Australia's chief scientist wants to make academic research publicly available

Dr Cathy Foley believes opening access to academic research will ramp up Australia's commercialisation efforts.
Written by Aimee Chanthadavong, Contributor on

Australia's chief scientist Dr Cathy Foley has proposed to make academic research openly and freely available, believing it will help unlock further in-country collaboration, commercialisation, and innovation.

"I've been saying research is the superpower to be able to make any society … to be able to weather any changes that come across us, and we've seen our fair share in the last few years," she said, speaking during the virtual Collaborate Innovate 2021 event.

"But what we have in Australia is about AU$12 billion … in research and yet to be able to read that, we're paying … between the order of AU$400 million to probably AU$600 million a year in order to be able to see this -- and it's only able to be read by people who are either paying for a page by page or a journal article by journal article, or being able to have a subscription through their organisation.

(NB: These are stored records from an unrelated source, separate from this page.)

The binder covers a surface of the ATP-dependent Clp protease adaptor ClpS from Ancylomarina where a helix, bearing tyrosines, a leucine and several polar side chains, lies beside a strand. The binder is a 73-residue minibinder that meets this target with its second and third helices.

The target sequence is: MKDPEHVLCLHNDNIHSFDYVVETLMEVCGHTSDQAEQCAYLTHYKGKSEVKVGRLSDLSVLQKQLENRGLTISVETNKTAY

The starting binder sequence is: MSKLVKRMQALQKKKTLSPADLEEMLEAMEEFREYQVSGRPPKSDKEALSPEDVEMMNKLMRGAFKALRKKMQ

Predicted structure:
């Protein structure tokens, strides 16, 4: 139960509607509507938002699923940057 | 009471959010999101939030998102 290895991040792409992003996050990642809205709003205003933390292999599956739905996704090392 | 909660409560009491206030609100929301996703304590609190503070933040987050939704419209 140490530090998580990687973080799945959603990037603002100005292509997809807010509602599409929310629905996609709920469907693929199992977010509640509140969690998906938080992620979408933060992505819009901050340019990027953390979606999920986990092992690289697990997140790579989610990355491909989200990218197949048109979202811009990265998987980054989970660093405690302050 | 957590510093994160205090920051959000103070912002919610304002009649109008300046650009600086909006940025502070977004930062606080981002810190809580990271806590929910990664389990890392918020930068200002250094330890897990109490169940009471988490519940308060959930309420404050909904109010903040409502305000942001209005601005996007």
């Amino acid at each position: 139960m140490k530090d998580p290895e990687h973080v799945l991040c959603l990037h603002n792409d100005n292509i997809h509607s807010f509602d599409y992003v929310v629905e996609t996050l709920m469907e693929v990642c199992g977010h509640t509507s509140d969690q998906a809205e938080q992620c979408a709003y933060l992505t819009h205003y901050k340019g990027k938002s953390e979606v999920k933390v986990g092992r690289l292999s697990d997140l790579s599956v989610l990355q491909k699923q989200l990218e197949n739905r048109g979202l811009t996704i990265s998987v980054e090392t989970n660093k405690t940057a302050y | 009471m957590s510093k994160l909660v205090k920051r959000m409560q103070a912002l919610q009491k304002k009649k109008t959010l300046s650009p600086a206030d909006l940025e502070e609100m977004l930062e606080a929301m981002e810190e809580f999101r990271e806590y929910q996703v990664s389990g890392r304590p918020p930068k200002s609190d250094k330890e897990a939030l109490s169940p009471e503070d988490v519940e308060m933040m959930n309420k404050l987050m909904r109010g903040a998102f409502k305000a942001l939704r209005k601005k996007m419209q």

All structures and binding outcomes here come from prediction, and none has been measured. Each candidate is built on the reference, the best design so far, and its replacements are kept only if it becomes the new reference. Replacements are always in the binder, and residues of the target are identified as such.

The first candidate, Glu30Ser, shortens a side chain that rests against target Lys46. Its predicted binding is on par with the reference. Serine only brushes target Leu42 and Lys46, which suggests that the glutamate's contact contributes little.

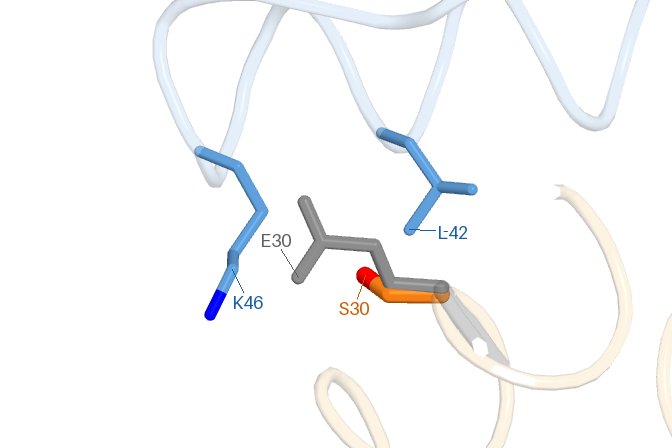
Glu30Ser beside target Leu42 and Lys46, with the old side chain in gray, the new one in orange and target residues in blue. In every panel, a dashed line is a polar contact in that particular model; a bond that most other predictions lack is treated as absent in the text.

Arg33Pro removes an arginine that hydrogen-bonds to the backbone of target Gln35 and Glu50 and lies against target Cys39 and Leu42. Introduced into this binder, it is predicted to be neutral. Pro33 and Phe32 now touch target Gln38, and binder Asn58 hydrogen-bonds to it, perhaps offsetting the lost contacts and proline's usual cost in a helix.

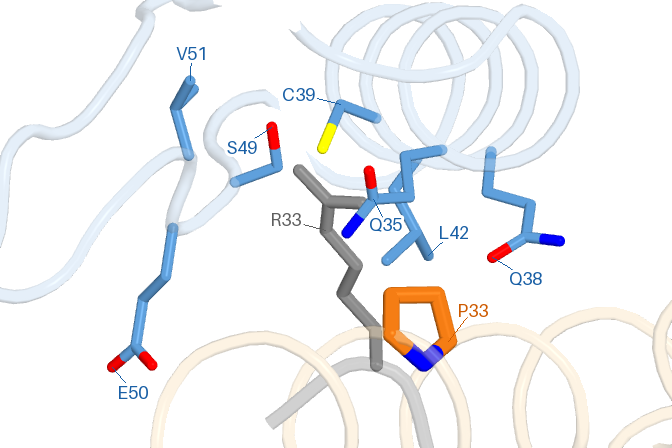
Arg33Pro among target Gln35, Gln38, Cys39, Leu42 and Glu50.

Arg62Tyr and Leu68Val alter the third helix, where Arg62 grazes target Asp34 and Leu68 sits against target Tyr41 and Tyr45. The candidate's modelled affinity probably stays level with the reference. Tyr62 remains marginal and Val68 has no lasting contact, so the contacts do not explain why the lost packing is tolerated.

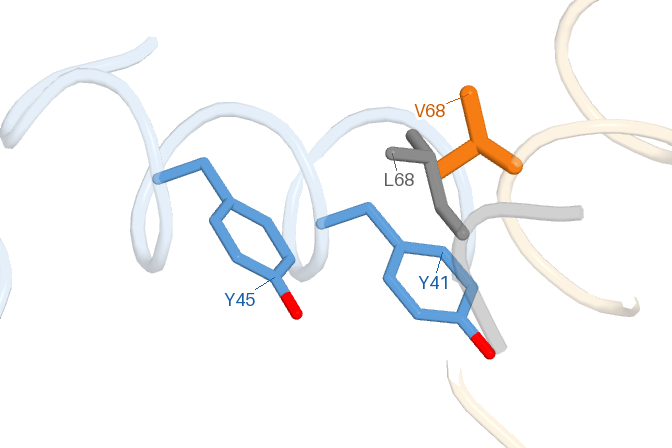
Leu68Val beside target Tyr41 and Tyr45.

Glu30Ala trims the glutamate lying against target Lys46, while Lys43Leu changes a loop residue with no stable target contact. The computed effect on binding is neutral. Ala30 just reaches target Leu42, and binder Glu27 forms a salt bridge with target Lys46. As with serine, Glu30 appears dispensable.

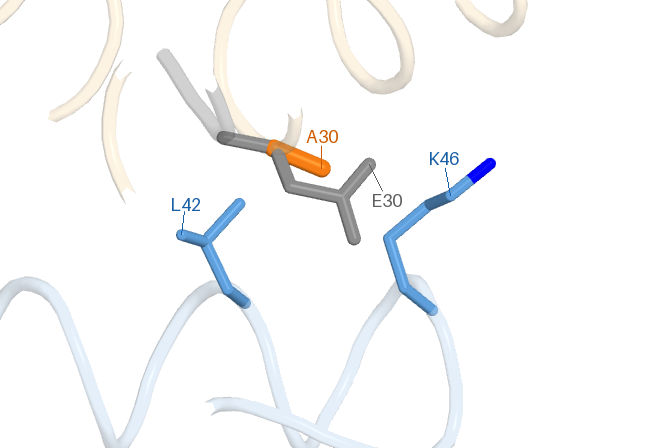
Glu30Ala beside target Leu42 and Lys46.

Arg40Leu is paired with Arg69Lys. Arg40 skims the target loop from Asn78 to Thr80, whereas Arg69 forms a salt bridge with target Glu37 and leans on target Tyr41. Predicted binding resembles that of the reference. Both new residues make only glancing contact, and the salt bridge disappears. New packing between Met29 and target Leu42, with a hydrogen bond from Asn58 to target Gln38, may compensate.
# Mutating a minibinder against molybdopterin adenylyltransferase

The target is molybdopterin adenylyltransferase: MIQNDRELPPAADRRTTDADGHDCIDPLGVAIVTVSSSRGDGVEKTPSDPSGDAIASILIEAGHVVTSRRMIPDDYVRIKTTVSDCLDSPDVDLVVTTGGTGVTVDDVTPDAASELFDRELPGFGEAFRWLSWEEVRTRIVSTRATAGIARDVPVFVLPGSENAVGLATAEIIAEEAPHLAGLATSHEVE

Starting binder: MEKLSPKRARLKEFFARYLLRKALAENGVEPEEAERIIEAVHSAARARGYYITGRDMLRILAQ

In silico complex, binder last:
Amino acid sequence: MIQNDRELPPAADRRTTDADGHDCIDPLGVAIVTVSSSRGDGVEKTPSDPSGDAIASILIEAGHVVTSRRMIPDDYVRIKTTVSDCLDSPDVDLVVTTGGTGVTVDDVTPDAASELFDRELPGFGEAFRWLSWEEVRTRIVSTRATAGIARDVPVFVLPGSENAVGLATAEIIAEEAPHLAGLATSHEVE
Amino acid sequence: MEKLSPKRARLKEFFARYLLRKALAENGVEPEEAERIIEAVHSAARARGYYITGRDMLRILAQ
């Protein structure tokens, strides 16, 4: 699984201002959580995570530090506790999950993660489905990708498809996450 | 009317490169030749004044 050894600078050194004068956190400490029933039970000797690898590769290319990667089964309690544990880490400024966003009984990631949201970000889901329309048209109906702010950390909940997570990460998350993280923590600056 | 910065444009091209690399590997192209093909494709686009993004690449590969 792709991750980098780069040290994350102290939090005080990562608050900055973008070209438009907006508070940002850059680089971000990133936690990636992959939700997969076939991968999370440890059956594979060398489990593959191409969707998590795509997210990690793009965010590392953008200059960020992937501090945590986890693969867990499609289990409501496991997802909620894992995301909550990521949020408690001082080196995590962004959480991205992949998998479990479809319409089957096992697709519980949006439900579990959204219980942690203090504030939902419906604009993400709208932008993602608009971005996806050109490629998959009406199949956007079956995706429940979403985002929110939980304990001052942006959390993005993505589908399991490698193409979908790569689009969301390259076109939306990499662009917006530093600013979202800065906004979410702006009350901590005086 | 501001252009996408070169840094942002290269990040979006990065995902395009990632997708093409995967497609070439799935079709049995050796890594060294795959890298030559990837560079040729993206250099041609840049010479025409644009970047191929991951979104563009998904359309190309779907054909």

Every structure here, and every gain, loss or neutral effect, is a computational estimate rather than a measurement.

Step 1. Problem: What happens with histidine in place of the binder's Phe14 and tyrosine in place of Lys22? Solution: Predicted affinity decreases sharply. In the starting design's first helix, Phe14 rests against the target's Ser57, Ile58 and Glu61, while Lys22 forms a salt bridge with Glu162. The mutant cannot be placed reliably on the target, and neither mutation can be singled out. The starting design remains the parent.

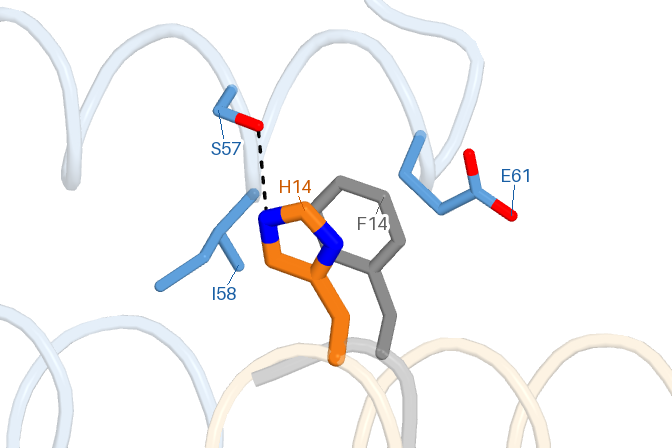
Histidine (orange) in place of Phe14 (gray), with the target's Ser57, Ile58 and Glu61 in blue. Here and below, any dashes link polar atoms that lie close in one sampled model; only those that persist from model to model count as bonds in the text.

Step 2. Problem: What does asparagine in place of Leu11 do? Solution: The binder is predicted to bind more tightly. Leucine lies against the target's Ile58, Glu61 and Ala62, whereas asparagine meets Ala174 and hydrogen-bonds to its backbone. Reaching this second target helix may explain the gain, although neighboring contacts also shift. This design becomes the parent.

"If we're looking at what we're trying to achieve as a country, where we want to be evidence-based in all the decisions that we make, why is it then that research is only available through these paywalls … and so I was wondering could we actually envisage a scheme where we can use the funds that are in the system already, make them available to a central implementation body that negotiates agreements to have open access of research from all publishers, leading us to access research or journals," she continued.

Foley hopes that if such a scheme were to exist, it would mean that every person based in Australia -- from individuals, industry, government, and other researchers -- would be able to access research or academic information.

In addition, Foley said she wants to see Australian-led research papers be made available to the rest of the world too, highlighting that opening up access would help build stronger relationships between the research community and other sectors.

"If you think about the importance of scientific publication and peer review, it's absolutely critical to gain that trust … this is why I think open access is really important because we need to make sure that everyone understands what information comes from and can be trusted," she said.

The proposal of open access, says Foley, is currently undergoing the final stages of prospective analysis. Foley added she has already put forward a proposal to the National Science and Technology Council, who have been "very positive and are supporting it".